千期月把手绕到杨嘉画身后,利落扯开包装袋,撕一块面包堵住他的嘴,他的眼睛看着她,满目惊疑。“嚼。”含着一片面包什么都不做算是怎么回事?杨嘉画异常听话的扯动嘴边肌肉,缓慢而艰难的咀嚼,千期月插上酸奶的吸管然后递给他眼神示意他喝下去。杨嘉画接过酸奶,看着千期月心里越來越痛:“期月,要是别人跟你说我骗了你你会不会信?要是我真的骗了你你要怎么办?”他真的不知道怎么跟她说洛期月的事,全部都是他的错,这两个人因为他都活得不好,一个死一个熬。死去的固然挽回不了,但是还活着的人还站在他面前,他要她的答复,不管最后能不能被接受,他都不想骗她,但至少他要从她的口气里计划该怎么跟她坦白。
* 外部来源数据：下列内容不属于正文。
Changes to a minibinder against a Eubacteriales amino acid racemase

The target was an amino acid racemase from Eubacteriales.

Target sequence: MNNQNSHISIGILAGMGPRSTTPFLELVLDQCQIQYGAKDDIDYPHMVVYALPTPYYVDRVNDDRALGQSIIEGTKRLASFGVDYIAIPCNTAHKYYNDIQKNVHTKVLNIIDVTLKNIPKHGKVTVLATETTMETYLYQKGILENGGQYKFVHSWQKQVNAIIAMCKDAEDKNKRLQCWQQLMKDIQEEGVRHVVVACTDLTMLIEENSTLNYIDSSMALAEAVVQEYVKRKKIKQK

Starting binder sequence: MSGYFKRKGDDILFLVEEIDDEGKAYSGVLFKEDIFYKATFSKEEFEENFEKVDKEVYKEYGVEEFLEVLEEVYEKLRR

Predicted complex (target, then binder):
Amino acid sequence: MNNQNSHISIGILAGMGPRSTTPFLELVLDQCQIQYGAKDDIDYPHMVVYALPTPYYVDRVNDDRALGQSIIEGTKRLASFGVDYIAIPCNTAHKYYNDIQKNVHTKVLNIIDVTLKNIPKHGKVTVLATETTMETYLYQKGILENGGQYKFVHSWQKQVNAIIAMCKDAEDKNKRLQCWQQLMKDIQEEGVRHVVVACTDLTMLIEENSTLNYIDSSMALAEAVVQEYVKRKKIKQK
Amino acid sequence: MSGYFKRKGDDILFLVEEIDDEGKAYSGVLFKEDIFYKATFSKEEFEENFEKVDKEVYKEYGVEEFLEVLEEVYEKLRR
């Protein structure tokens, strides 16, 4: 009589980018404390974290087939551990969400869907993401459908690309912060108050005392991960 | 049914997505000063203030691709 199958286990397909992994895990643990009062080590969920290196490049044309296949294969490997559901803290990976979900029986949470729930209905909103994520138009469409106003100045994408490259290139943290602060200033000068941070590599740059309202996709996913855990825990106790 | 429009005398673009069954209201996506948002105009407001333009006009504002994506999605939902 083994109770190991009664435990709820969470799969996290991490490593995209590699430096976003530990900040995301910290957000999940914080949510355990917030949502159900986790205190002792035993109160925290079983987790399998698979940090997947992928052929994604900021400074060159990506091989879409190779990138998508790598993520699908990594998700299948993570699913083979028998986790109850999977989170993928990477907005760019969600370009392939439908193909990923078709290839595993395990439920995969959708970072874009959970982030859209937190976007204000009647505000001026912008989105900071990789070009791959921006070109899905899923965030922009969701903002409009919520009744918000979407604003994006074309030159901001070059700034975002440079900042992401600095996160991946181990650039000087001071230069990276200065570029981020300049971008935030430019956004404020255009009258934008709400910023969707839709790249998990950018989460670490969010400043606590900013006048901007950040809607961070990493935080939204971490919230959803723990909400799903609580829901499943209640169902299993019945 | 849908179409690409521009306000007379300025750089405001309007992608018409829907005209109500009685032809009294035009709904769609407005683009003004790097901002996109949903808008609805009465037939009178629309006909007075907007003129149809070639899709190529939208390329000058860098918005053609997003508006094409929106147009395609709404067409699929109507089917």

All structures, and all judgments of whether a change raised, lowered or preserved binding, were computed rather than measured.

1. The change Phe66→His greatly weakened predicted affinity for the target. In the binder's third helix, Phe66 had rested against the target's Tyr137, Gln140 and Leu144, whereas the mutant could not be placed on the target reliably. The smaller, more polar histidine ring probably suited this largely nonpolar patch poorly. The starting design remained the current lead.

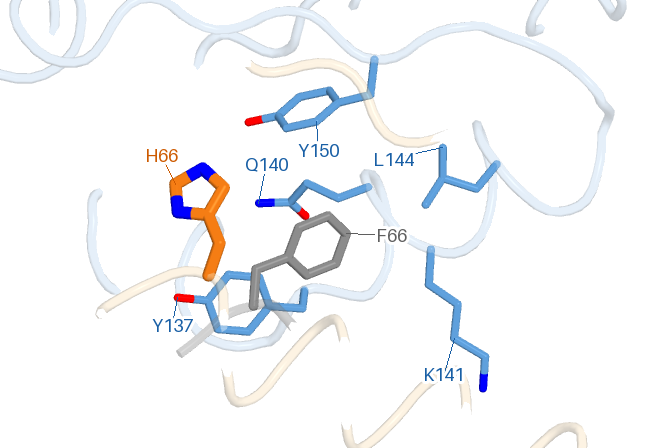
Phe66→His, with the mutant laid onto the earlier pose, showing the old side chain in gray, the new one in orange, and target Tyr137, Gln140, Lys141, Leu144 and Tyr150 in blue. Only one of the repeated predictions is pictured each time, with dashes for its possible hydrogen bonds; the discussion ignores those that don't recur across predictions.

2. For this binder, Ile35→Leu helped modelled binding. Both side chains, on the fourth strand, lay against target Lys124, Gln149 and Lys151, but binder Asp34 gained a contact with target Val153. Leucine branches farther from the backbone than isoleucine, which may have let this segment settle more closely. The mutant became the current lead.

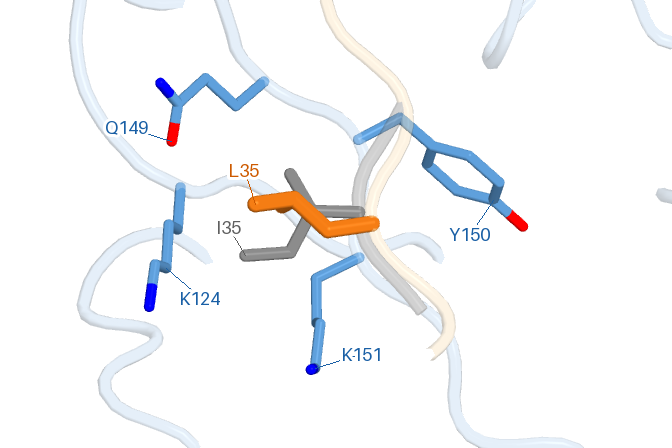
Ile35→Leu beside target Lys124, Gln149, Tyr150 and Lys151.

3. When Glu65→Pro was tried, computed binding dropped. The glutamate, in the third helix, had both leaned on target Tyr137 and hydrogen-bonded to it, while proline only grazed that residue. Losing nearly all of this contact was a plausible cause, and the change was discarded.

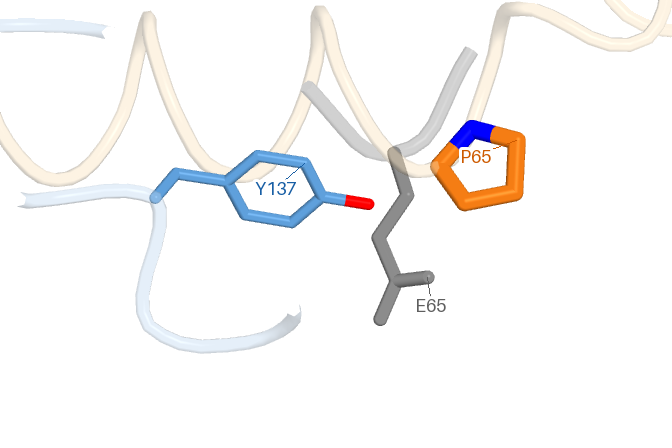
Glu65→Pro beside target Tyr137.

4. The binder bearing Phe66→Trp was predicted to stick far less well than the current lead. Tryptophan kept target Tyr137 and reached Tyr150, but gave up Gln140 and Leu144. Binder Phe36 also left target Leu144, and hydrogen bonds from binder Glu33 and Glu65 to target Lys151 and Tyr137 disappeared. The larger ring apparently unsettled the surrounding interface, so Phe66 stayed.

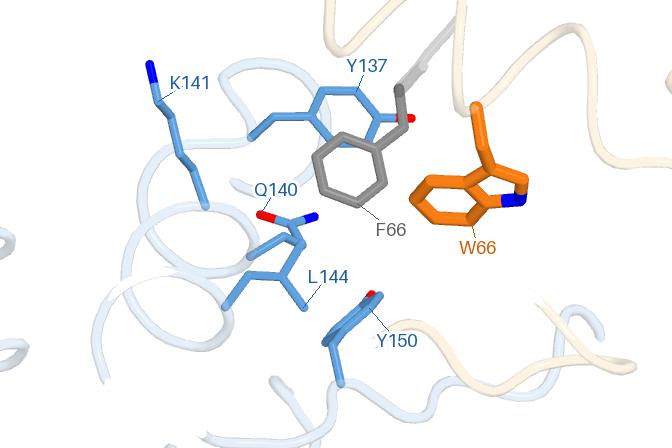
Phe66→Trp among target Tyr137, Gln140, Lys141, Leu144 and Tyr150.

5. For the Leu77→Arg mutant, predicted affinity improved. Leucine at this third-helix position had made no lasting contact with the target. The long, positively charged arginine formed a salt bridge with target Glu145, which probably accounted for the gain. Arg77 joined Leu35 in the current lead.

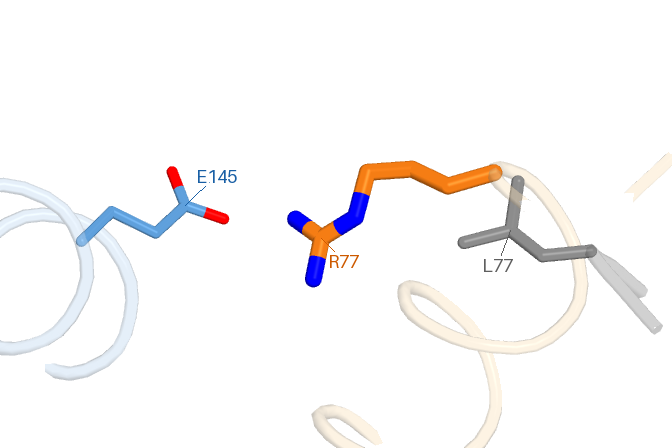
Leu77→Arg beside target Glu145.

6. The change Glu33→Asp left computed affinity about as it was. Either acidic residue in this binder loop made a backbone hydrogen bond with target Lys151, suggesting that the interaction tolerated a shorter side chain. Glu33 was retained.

千期月挑眉,看着他喝一口酸奶,笑意盈盈:“别人不是你,你不会撒谎。你开口第一个字我就知道你是不是真诚。”恋人该有的默契和敏感,千期月一直都察觉得到只是沒有说清楚而已。她当然知道杨嘉画有事瞒着她,每次他眼神一闪躲她都看出來了,但都是些无关紧要她也就不做过多询问,要是他真的觉得重要会跟她好好说的,她明白。杨嘉画到底是什么样的人,她不笨。
“杨嘉画,在我面前你怎么敏感多疑都不过分,但是你要记得,在别人面前不能这样。你是狮子,只能在母狮子面前温柔,面对别人,不准脆弱。”脆弱不是罪过,但是暴露出來就能致命,看起來只是一点点,但只要被人好好利用,完全能够掌控生死。对于杨嘉画是狮子的论断她早做出來了,她在很早之前就明白。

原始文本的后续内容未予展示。